Becker, for what it’s worth, seems to have followed a pattern of caring not only very deeply for some of his Jewish students, but for their whole families and, if I can be freely speculative here, may have felt a sort of extended membership in “the tribe.” He frequently wrote letters not only to his students but often to their wives and occasionally to their children. Michael Kammen’s collection of Becker’s letters (titled What Is the Good of History?) contains a number of nonsense poems that Becker wrote for Max Lerner’s daughter Constance—a bizarre choice on strictly scholarly grounds if a revelatory one for psychobiographical ones. Becker also seems to have been misrecognized as a Jew on occasion—he joked with Leo Gershoy in 1931 that he once overheard himself referred to as an example of one of the “very good Jews” in the history profession.
For whatever reason, Becker worked hard for his Jewish students to get them jobs, and in many cases, he and they won out—the AHA now awards an annual prize in Leo Gershoy’s honor, which is a mark of pretty great success. But it was obviously also more than a personal success for Gershoy or for Becker, and their success is a potential model for change within the academy. Especially today, the lesson of academics from different ranks working together against concerted opposition is both inspiring and valuable.
 The work of David Hollinger, especially in Science, Jews, and Secular Culture: Studies in Mid-Twentieth Century American Intellectual History (Princeton: Princeton University Press, 1996) is obviously an indispensable foundation for any further work here.
 I am focusing on Jews and Gentiles here because the cases of African Americans and women are slightly different for two reasons. One, Jews—or, rather, Jewish men—have had far more success assimilating wholly into the mainstream of academic culture; two, as Brown notes, Jews lacked a network of alternative institutions which could provide at least some jobs outside the “establishment”—African Americans had HBCUs and women had women’s colleges.
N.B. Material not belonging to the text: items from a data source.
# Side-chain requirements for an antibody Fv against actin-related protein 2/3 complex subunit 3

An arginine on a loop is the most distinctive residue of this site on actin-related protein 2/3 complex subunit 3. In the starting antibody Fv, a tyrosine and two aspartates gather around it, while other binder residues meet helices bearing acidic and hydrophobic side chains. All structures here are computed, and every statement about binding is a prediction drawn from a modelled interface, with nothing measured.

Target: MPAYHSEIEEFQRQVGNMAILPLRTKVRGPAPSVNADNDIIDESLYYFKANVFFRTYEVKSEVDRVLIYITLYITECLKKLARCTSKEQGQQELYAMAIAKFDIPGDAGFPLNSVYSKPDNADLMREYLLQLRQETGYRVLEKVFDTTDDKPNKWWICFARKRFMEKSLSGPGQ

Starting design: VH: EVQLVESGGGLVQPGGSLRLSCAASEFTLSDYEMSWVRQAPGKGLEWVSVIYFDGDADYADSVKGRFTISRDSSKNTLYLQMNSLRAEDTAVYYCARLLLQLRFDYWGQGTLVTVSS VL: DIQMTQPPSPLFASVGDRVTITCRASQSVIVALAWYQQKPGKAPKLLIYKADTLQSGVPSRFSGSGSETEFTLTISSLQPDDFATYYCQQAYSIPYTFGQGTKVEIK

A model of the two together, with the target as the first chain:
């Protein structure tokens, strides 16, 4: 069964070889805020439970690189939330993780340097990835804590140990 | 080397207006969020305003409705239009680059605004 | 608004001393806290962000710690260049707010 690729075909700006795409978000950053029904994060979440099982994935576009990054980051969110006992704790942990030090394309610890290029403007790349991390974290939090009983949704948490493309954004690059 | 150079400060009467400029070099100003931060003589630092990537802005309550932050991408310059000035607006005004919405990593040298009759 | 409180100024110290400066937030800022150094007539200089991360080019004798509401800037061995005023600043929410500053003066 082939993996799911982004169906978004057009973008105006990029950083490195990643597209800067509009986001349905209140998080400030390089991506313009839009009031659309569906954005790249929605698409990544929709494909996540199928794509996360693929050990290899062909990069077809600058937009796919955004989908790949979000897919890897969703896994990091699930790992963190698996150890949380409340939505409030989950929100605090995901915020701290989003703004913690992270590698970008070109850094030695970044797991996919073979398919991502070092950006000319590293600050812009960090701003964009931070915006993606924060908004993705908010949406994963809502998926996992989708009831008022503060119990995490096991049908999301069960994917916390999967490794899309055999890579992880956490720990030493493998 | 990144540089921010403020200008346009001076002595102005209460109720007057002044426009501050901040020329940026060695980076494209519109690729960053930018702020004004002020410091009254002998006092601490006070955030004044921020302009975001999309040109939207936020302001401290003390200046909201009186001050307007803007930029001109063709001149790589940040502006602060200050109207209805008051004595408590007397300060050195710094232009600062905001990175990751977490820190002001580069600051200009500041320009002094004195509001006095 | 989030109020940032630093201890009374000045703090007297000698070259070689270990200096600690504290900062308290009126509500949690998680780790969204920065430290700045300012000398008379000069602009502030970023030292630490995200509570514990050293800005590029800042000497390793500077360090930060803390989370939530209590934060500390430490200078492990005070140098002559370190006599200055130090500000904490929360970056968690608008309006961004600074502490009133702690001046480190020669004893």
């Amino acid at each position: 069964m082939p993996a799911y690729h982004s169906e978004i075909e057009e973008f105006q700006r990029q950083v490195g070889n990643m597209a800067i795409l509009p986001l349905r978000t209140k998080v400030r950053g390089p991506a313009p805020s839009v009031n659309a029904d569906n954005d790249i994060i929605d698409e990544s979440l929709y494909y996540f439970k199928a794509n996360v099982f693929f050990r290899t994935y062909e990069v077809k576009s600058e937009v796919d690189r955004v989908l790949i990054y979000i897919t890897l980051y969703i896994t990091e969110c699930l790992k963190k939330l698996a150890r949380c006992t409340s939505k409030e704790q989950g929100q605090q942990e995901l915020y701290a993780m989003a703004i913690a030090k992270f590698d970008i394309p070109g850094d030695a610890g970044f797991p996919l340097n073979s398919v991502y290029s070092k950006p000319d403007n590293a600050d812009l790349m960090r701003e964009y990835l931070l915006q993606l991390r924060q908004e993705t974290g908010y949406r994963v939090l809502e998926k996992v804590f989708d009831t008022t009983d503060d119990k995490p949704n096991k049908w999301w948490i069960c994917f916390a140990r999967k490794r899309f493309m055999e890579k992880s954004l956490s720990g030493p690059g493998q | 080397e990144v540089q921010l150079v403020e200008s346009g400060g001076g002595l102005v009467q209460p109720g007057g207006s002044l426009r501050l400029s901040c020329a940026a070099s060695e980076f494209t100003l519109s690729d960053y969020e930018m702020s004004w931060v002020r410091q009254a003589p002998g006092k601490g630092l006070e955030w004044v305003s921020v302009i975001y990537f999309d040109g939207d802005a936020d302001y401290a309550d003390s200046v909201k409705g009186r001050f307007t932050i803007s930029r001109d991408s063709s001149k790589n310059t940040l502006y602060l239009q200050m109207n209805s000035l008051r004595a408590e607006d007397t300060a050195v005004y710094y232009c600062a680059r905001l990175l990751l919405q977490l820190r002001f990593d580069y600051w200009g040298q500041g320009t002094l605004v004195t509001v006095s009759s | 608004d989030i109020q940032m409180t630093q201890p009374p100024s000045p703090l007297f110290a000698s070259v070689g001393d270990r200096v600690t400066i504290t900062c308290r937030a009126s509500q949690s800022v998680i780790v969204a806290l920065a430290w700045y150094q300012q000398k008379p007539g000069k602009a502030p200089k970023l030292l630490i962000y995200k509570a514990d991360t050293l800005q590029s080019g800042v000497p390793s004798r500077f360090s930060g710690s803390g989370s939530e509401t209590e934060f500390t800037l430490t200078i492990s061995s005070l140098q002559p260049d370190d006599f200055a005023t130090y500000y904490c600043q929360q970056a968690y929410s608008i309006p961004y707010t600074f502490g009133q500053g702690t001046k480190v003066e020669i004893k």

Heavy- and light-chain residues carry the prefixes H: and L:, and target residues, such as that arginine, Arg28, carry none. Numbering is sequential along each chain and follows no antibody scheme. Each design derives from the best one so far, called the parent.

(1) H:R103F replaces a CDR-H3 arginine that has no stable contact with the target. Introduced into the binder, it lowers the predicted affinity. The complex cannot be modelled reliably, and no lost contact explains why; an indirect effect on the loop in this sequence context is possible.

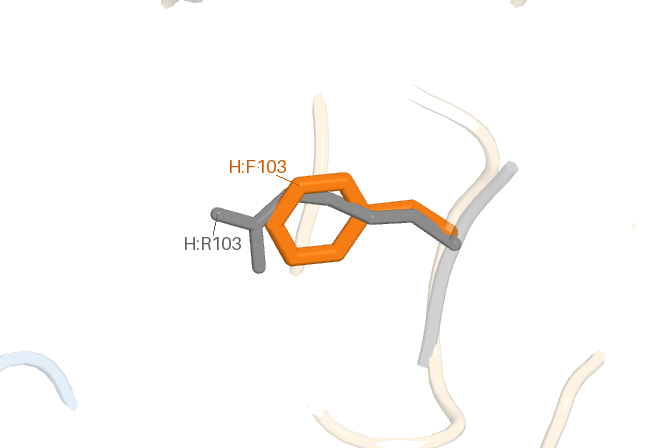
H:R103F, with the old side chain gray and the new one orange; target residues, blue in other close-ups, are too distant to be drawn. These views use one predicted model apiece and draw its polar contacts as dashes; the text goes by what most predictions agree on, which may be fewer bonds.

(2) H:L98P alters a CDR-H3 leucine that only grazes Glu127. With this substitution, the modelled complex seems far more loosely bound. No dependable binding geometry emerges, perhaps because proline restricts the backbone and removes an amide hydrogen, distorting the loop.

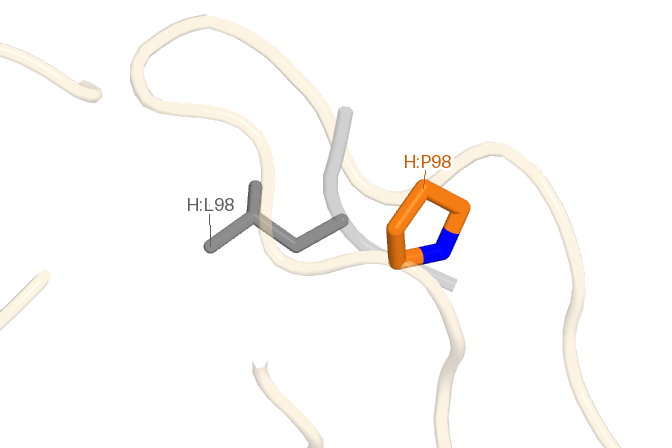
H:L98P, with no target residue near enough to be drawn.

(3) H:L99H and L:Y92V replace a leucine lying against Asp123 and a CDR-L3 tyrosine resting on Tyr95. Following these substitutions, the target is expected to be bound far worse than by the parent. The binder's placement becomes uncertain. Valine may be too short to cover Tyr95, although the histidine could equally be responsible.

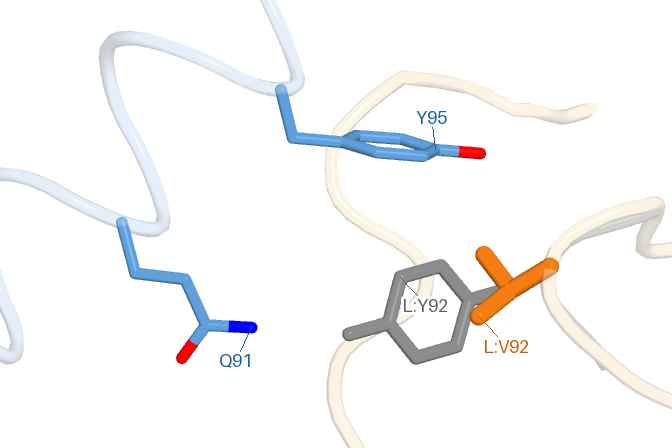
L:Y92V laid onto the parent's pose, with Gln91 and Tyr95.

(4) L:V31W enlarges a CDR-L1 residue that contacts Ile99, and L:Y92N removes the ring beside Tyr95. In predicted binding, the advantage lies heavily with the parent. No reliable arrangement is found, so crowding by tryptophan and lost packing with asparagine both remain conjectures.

But the point remains that more intensive studies are also needed to study the actual work that went into breaking down hiring barriers for women and African Americans—down to who voted how, if possible.
 Lakoff, Max Lerner: Pilgrim in the Promised Land (Chicago: University of Chicago Press, 1998), 55-56.
 Kammen, ed., What Is the Good of History? (Ithaca: Cornell University Press, 1973), 145.